§ **Task details**
Exactly retype the lines of the material from its first line to the line with "The two are", including both.

§ **Input**
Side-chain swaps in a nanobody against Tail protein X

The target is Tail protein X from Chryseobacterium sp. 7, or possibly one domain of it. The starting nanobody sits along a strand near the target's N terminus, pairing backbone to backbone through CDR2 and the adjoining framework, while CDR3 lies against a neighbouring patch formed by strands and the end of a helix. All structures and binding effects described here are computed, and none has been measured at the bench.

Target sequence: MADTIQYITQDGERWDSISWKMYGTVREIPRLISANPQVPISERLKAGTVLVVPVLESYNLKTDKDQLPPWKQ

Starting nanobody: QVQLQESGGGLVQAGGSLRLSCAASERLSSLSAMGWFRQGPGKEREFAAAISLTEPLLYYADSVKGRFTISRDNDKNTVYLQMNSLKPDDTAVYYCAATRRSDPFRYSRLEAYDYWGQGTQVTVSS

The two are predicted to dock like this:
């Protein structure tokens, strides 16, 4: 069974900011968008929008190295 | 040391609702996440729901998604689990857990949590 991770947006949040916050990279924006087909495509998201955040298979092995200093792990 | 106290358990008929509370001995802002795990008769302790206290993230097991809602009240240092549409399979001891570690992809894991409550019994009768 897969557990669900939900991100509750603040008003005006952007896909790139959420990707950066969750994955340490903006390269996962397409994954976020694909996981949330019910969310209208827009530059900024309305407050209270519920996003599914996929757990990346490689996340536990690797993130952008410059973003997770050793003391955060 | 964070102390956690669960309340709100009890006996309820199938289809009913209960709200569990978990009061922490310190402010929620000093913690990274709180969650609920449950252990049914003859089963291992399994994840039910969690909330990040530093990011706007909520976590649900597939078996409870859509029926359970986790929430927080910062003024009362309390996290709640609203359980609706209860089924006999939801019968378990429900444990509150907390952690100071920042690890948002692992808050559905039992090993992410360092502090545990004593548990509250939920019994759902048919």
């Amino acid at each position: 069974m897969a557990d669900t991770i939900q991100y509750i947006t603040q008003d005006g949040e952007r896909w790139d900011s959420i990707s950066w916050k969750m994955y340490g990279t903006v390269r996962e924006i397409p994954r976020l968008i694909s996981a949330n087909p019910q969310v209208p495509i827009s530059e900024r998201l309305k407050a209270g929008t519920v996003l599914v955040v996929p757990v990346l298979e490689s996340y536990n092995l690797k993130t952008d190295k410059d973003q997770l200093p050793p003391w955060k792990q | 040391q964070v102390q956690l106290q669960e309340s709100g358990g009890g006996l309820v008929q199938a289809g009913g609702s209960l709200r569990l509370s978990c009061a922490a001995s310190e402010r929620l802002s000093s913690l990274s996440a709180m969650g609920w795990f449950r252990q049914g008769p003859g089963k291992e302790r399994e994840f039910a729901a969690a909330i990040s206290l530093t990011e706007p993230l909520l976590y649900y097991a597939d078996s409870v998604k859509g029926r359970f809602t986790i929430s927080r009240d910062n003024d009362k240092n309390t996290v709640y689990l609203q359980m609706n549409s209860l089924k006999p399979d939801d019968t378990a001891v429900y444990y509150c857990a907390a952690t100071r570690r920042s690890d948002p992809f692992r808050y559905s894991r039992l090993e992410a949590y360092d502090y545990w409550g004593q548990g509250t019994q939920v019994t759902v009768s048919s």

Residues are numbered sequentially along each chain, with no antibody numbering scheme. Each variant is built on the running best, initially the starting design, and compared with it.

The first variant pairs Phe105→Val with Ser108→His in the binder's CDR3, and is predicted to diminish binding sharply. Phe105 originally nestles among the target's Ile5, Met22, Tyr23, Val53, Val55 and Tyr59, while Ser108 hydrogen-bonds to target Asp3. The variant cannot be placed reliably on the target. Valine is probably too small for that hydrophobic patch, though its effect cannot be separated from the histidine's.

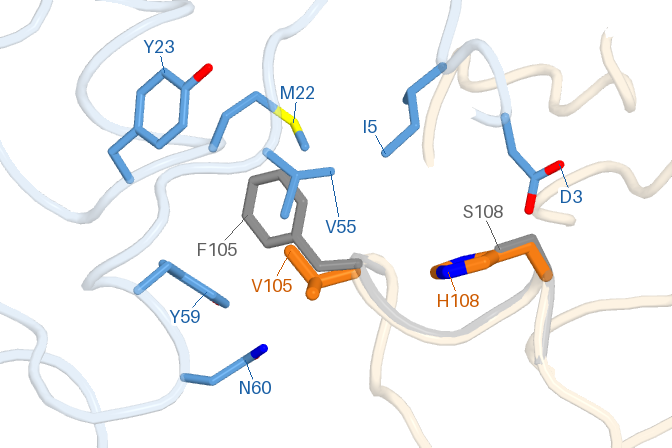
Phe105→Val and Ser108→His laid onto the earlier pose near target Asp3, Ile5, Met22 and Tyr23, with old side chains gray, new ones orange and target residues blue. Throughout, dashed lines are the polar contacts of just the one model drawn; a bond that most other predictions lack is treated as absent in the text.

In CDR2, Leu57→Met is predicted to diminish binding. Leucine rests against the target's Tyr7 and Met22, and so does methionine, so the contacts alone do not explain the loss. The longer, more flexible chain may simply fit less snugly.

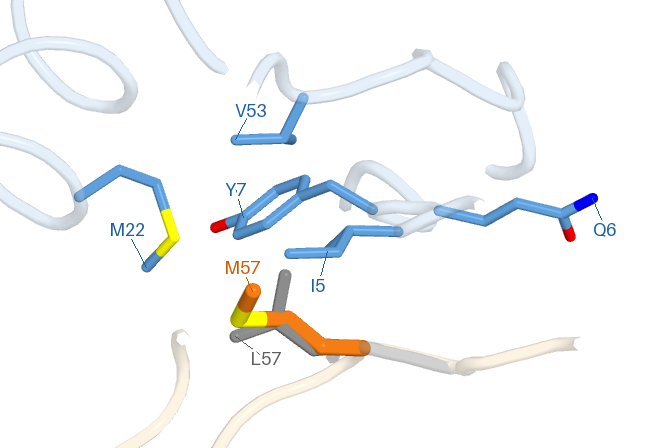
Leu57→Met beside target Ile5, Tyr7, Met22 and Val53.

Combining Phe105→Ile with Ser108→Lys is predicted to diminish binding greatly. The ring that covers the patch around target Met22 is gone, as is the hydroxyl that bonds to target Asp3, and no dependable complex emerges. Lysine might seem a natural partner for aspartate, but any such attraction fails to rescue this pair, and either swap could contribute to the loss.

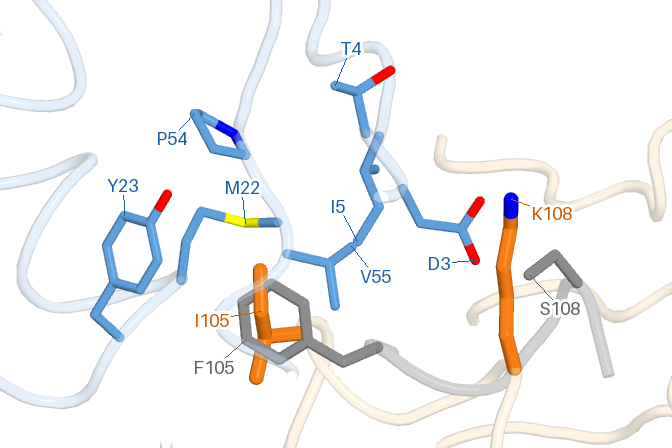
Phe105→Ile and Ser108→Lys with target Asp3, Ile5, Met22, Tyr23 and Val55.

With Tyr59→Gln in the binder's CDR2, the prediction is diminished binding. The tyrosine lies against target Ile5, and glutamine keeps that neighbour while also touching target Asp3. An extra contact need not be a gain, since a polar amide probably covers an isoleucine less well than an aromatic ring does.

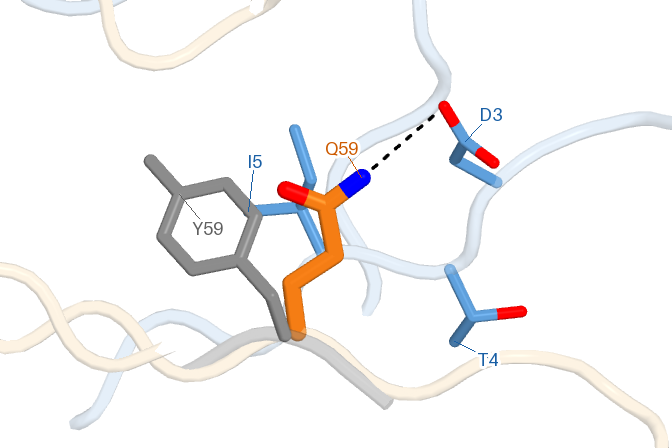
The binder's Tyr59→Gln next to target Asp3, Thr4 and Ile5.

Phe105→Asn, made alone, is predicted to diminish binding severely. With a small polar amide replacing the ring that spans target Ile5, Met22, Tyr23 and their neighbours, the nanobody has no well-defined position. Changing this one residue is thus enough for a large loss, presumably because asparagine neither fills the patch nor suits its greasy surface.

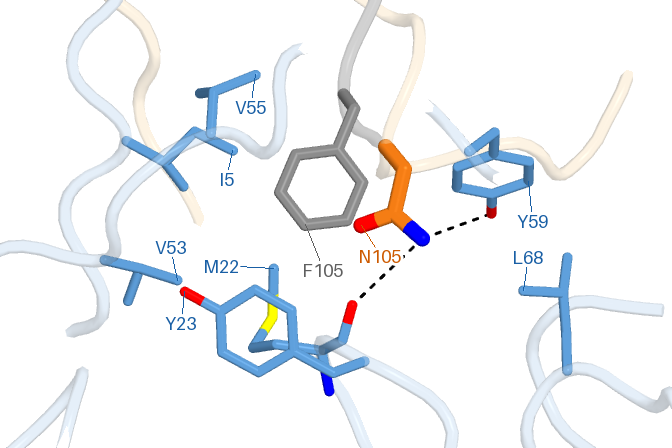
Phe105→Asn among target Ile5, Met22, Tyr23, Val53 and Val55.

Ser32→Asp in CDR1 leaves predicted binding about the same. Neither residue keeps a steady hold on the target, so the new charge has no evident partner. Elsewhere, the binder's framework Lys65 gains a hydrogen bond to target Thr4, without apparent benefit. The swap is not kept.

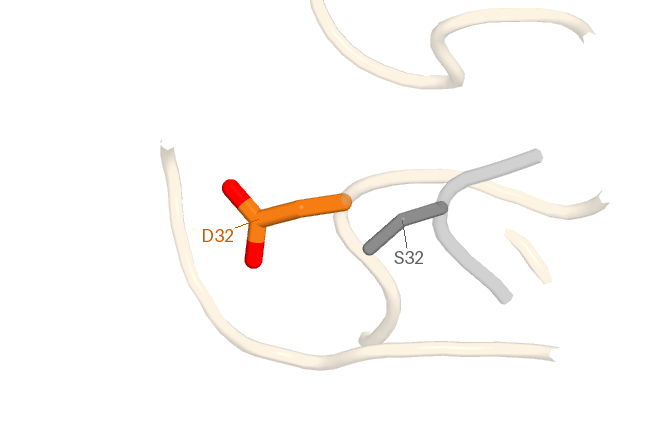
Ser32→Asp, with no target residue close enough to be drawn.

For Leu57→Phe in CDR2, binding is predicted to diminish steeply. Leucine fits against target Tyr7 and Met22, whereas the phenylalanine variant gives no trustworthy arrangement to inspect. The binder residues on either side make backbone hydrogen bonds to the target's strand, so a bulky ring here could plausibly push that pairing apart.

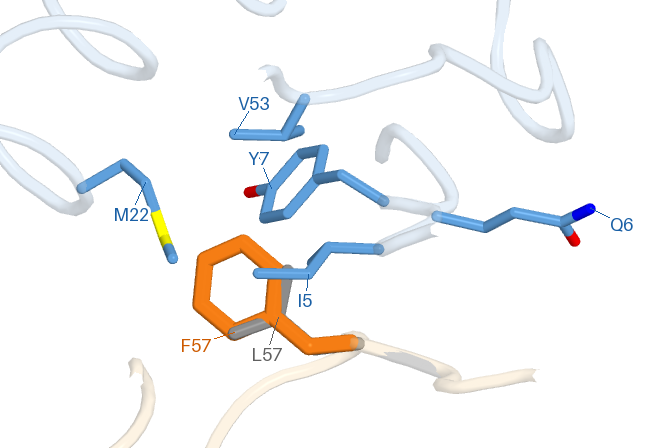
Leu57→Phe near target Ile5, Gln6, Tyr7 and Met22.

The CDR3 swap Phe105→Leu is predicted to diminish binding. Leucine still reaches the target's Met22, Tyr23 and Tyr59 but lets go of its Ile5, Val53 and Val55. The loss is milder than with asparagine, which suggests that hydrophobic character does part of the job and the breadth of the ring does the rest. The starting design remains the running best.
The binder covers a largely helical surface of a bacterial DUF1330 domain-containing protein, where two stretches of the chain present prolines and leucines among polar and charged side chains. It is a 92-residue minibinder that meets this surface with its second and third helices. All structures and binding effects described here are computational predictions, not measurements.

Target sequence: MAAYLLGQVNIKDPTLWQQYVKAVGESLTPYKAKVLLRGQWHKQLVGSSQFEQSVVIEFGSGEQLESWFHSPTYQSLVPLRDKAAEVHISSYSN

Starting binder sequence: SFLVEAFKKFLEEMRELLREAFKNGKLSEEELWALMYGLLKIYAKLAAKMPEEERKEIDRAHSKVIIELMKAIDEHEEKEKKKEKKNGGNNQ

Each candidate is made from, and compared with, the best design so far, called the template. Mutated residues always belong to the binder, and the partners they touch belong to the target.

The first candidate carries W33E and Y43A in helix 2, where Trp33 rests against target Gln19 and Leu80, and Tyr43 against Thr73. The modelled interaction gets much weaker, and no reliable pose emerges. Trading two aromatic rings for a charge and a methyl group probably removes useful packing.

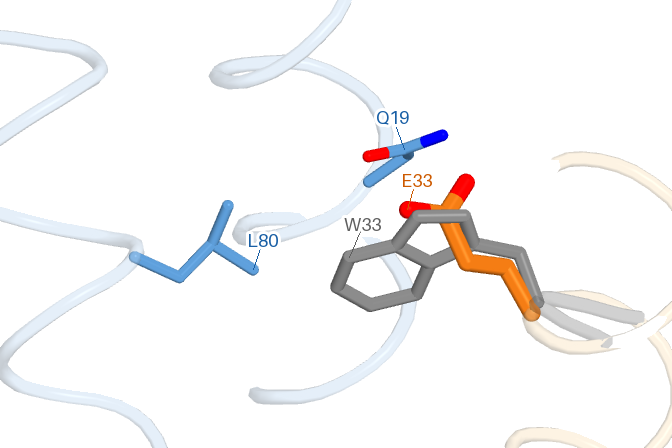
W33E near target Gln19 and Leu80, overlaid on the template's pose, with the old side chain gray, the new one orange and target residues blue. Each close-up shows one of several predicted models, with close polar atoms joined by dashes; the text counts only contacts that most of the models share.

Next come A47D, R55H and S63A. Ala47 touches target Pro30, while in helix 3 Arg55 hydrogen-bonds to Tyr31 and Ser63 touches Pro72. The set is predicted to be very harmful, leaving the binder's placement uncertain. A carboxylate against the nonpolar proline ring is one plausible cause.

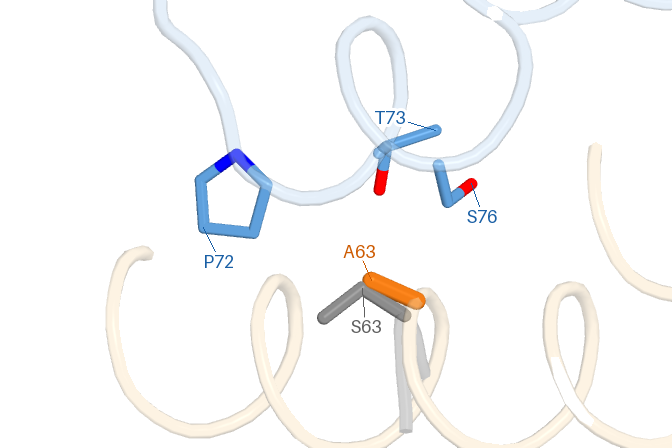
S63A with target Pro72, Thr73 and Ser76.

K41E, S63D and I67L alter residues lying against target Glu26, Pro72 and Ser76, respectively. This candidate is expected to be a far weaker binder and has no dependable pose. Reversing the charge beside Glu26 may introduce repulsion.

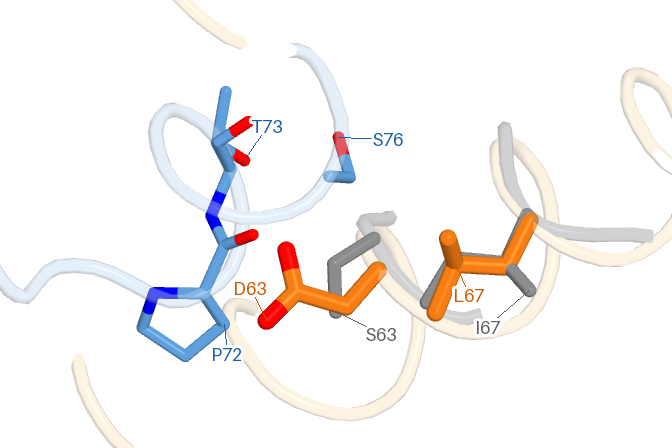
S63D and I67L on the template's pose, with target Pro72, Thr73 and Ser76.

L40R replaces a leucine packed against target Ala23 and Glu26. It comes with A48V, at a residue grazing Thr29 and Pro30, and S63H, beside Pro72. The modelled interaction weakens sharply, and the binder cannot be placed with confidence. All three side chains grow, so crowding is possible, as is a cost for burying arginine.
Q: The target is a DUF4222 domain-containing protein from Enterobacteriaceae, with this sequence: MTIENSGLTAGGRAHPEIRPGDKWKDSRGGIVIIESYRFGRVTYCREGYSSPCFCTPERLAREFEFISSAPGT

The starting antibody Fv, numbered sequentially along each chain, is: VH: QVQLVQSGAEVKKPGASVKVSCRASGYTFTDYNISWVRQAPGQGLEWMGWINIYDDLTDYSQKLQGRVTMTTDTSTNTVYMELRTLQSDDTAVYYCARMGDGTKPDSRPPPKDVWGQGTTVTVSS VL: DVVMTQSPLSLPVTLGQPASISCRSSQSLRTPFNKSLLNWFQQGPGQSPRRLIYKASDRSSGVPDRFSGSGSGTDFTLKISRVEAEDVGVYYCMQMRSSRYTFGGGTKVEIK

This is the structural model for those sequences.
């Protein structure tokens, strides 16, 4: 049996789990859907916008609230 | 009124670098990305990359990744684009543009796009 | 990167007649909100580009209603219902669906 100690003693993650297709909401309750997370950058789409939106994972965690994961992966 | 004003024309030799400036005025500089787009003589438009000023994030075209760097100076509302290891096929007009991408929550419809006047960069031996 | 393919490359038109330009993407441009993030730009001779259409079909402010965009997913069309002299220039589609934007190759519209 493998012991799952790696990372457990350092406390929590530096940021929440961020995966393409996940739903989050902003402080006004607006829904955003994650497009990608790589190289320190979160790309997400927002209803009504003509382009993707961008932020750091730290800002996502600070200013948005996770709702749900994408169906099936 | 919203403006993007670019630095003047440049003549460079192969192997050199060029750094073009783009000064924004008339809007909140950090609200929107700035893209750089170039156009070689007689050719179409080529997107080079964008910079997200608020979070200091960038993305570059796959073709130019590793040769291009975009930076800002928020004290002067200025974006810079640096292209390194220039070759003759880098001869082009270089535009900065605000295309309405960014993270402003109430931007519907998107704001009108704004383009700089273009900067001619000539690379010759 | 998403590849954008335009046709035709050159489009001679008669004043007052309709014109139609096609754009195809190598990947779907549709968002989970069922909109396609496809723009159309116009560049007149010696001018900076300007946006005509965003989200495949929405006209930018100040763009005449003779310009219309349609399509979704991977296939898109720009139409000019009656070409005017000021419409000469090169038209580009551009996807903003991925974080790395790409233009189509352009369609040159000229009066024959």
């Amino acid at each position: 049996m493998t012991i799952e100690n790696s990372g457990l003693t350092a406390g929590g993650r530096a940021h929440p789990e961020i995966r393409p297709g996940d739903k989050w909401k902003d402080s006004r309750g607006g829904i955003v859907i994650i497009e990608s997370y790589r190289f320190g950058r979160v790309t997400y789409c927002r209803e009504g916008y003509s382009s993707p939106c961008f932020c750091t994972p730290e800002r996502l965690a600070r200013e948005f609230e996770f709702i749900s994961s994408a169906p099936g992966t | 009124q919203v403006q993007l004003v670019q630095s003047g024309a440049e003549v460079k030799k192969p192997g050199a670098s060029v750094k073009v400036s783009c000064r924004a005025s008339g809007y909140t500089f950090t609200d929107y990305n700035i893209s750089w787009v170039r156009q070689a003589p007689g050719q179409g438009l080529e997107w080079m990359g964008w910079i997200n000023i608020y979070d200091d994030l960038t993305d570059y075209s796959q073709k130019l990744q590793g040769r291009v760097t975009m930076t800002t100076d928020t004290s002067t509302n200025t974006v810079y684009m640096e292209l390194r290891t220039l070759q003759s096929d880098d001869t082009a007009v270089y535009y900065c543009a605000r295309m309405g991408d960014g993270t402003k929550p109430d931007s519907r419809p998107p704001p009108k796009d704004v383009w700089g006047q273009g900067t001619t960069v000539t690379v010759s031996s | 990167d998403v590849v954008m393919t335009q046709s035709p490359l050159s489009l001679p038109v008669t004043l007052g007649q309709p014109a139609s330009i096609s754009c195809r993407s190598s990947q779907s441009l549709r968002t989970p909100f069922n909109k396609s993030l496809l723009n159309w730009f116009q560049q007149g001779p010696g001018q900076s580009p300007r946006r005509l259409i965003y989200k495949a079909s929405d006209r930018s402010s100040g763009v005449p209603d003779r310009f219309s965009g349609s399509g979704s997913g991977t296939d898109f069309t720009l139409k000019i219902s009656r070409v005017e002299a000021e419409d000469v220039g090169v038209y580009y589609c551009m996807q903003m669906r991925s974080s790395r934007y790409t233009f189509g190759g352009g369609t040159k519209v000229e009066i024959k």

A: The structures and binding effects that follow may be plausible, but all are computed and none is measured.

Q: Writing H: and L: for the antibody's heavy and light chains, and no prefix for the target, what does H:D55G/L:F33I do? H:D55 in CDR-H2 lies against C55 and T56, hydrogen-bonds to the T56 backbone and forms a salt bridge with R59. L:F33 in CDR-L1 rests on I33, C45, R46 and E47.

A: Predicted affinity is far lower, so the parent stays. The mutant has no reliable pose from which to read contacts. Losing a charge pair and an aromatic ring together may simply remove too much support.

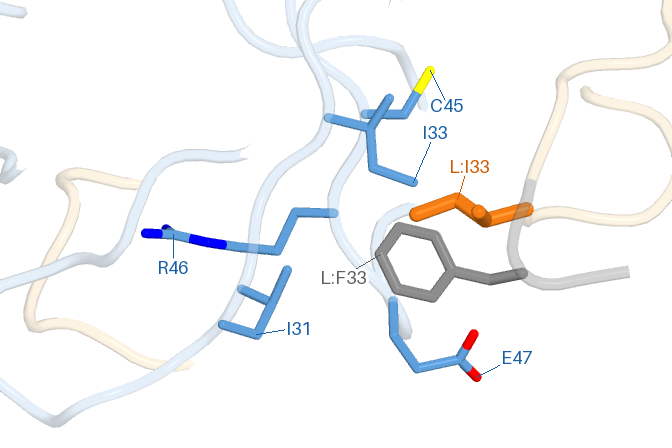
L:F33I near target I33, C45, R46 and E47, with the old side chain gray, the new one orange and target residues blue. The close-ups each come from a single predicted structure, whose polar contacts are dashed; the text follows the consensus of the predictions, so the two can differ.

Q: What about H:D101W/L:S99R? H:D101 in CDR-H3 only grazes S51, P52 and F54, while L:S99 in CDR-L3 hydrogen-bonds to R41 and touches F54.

§ **Your solution**
Side-chain swaps in a nanobody against Tail protein X

The target is Tail protein X from Chryseobacterium sp. 7, or possibly one domain of it. The starting nanobody sits along a strand near the target's N terminus, pairing backbone to backbone through CDR2 and the adjoining framework, while CDR3 lies against a neighbouring patch formed by strands and the end of a helix. All structures and binding effects described here are computed, and none has been measured at the bench.

Target sequence: MADTIQYITQDGERWDSISWKMYGTVREIPRLISANPQVPISERLKAGTVLVVPVLESYNLKTDKDQLPPWKQ

Starting nanobody: QVQLQESGGGLVQAGGSLRLSCAASERLSSLSAMGWFRQGPGKEREFAAAISLTEPLLYYADSVKGRFTISRDNDKNTVYLQMNSLKPDDTAVYYCAATRRSDPFRYSRLEAYDYWGQGTQVTVSS

The two are predicted to dock like this:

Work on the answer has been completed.